In deze zaak gaat het om een vordering tot betaling van advocatendeclaraties die onbetaald zijn gebleven. De appellante, een advocatenkantoor, heeft in 2005 een opdracht gekregen van de geïntimeerde, die als bestuurder van een besloten vennootschap optrad, voor het verlenen van rechtskundige bijstand. De declaraties zijn in de jaren 2005 verzonden, maar de betaling bleef uit. Na een lange periode van inactiviteit heeft de appellante in 2011 een begrotingsprocedure gestart bij de Raad van Toezicht van de Orde van Advocaten, die de declaraties begrootte op € 5.002,10. Ondanks deze beslissing heeft de geïntimeerde de facturen niet voldaan, wat leidde tot een rechtszaak in eerste aanleg.
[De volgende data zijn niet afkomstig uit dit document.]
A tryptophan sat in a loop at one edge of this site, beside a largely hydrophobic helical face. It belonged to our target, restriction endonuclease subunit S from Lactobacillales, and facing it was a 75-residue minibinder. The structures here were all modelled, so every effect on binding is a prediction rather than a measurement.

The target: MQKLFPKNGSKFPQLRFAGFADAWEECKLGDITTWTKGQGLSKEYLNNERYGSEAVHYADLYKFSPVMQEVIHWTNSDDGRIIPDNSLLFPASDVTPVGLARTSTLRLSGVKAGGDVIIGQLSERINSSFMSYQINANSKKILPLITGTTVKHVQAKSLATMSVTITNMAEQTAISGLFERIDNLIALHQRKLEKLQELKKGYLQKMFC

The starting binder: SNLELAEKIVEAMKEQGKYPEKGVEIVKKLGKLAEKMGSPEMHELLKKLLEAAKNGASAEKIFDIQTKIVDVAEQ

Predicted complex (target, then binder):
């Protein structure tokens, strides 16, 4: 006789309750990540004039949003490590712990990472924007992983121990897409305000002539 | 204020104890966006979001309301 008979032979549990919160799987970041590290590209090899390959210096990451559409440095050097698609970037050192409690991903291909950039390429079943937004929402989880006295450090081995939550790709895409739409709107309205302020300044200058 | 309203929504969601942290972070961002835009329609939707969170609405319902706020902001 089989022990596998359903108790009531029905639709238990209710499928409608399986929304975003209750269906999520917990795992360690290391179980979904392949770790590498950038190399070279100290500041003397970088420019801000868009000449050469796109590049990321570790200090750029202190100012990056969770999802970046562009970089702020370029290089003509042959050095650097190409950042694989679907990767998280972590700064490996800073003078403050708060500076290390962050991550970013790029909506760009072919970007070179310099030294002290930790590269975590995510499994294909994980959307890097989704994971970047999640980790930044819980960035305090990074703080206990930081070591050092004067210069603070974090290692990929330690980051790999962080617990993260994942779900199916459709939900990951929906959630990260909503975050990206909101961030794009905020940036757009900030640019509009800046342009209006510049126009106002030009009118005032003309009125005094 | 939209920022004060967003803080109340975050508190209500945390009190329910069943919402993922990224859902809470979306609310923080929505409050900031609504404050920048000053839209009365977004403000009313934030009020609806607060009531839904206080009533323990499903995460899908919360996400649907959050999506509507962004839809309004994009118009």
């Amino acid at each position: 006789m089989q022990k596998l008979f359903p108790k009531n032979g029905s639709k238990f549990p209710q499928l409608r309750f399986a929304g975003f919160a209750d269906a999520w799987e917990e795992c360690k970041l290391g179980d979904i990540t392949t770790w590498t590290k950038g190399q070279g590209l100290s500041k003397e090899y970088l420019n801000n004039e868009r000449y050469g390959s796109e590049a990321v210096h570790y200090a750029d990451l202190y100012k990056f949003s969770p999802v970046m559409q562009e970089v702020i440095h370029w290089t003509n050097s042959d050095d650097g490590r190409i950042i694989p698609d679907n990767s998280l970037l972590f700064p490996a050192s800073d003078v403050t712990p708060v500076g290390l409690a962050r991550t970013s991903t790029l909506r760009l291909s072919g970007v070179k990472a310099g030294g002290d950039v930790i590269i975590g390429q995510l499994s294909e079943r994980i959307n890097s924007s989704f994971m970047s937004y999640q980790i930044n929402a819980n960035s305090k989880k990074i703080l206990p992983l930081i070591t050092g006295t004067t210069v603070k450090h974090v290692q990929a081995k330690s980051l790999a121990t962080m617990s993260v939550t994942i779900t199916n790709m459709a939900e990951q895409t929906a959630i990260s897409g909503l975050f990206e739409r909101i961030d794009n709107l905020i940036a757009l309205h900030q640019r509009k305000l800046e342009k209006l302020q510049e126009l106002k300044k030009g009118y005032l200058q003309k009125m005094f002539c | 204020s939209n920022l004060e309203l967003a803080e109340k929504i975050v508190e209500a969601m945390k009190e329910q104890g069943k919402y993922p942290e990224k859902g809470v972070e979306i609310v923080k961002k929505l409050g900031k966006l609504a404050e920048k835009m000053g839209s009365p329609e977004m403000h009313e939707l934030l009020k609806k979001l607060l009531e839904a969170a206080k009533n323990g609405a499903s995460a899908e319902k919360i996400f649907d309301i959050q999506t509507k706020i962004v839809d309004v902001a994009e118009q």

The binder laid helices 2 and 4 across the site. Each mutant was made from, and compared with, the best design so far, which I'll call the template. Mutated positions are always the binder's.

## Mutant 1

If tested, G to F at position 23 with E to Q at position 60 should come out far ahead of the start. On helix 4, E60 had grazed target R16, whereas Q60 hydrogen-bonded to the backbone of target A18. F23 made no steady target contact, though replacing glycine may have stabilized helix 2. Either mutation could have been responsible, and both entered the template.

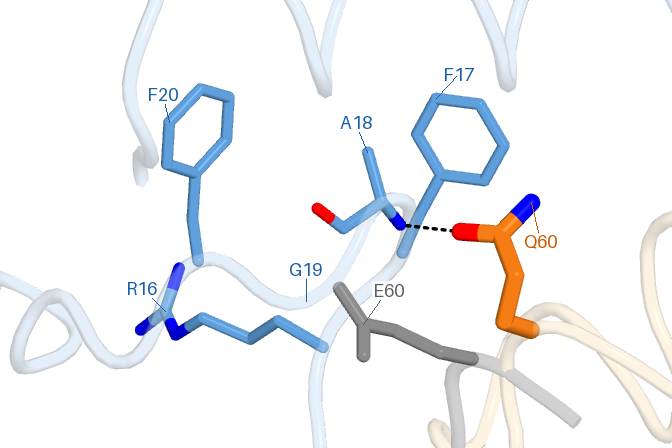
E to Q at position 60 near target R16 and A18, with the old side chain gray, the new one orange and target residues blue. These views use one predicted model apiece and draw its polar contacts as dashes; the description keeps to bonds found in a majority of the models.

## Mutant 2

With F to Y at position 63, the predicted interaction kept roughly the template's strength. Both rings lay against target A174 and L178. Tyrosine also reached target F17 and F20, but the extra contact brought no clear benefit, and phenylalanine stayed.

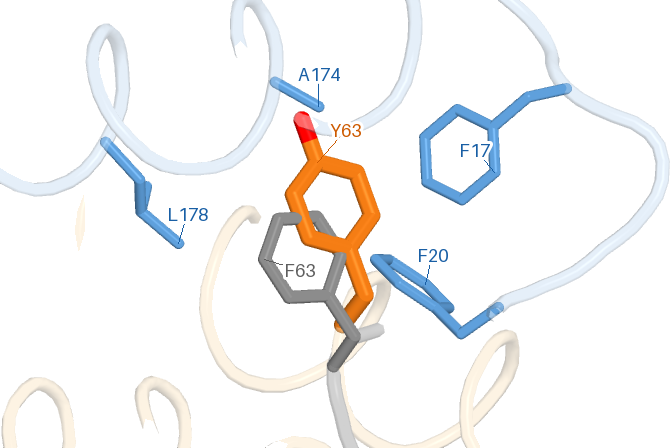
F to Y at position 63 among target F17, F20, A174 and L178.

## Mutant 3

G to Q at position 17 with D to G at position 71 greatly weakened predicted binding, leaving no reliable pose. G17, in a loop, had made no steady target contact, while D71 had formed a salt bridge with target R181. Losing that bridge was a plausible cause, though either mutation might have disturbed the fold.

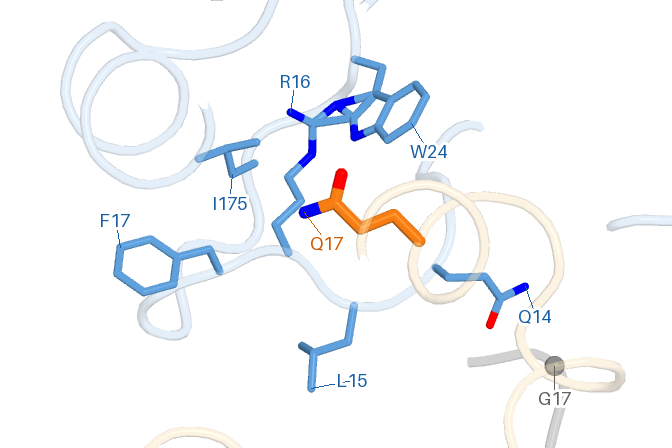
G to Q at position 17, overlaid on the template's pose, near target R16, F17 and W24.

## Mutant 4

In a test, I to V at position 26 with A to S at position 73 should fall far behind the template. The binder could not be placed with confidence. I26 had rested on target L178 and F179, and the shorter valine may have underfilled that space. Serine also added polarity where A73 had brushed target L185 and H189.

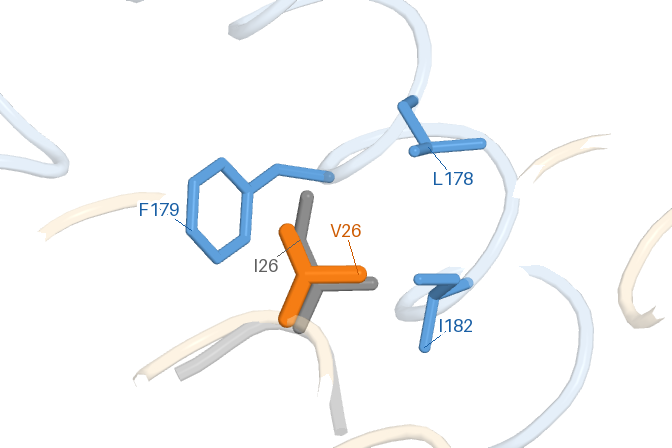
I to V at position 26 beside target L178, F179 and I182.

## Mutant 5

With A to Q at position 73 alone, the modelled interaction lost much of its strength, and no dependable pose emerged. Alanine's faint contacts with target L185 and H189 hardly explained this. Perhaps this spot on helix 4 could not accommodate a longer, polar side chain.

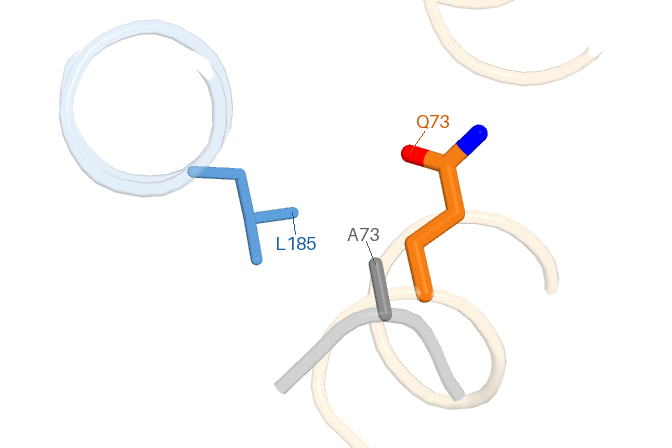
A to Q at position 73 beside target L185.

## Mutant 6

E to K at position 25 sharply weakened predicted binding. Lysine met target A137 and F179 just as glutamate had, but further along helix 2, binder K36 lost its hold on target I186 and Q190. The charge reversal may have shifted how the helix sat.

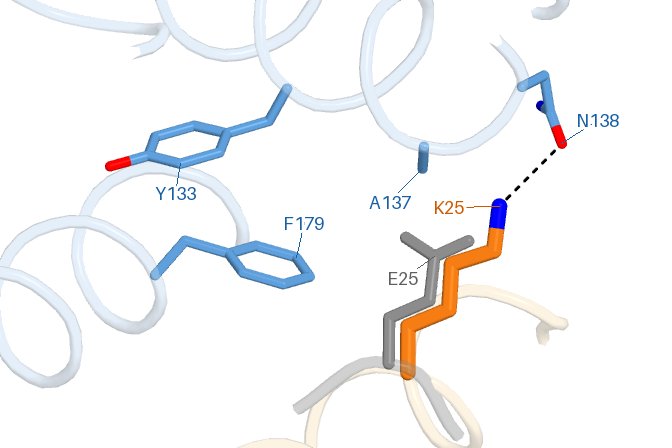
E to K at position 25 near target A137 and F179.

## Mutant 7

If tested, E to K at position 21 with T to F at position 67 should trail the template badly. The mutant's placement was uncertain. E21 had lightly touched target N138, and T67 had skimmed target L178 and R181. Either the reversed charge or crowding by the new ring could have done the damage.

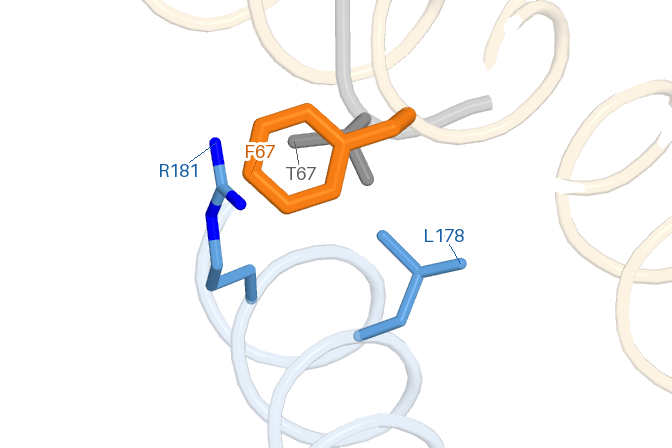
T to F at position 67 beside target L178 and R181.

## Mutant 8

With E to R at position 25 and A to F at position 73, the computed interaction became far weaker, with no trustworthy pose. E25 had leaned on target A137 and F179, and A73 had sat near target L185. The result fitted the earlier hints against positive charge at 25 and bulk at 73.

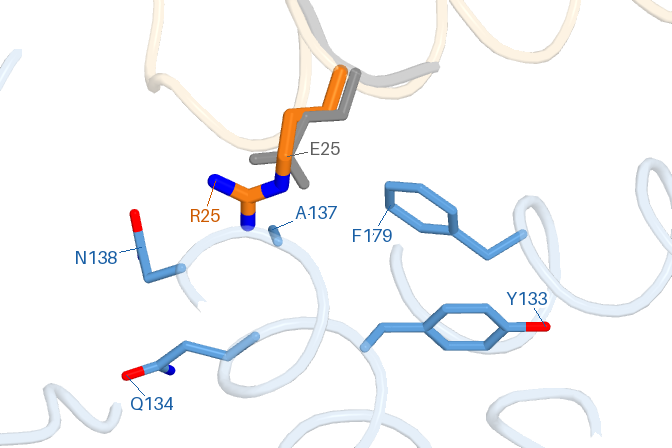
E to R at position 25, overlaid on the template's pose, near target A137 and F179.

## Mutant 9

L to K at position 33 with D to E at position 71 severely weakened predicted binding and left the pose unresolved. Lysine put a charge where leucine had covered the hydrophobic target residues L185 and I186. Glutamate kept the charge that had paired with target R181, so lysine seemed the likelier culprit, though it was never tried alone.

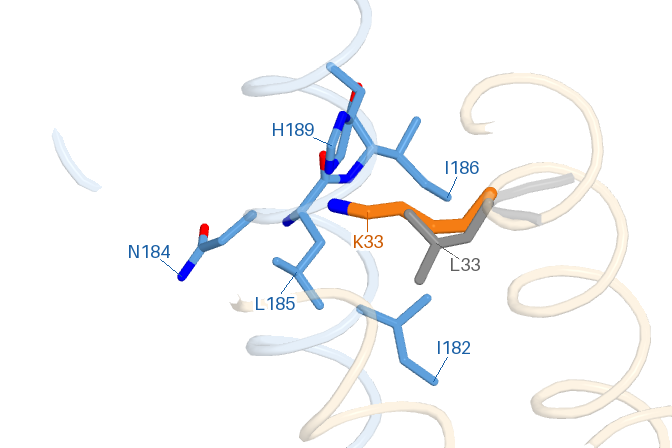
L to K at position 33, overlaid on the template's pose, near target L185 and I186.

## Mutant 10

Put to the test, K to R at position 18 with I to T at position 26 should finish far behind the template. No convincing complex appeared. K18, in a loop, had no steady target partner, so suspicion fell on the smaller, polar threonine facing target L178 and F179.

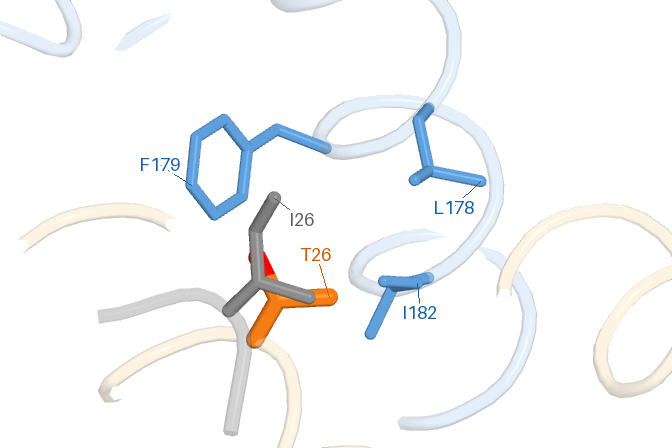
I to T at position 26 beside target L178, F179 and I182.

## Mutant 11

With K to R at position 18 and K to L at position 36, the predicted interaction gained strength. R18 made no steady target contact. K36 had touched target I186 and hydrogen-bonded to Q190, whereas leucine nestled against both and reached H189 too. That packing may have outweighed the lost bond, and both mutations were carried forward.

De kantonrechter heeft de hoofdsom toegewezen, maar de wettelijke handelsrente pas vanaf een latere datum.
In hoger beroep heeft de appellante de matiging van de wettelijke rente betwist, terwijl de geïntimeerde stelde dat de opdracht van de appellante beperkt was tot incasso van onbetaalde facturen. Het hof heeft geoordeeld dat de lange periode van inactiviteit aan de appellante kan worden toegerekend, waardoor de wettelijke rente niet volledig kan worden toegewezen. Het hof heeft de wettelijke handelsrente toegewezen vanaf 2 juni 2011, in plaats van de eerder toegewezen datum. De kosten van de procedure zijn toegewezen aan de geïntimeerde, die in het ongelijk is gesteld.
Het hof heeft de beslissing van de kantonrechter deels vernietigd en de wettelijke handelsrente aangepast, waarbij het belang van redelijkheid en billijkheid in acht is genomen. De appellante heeft recht op de rente vanaf de datum waarop de Raad van Toezicht zijn beslissing nam, maar niet vanaf de vervaldatum van de facturen, gezien de omstandigheden van de zaak.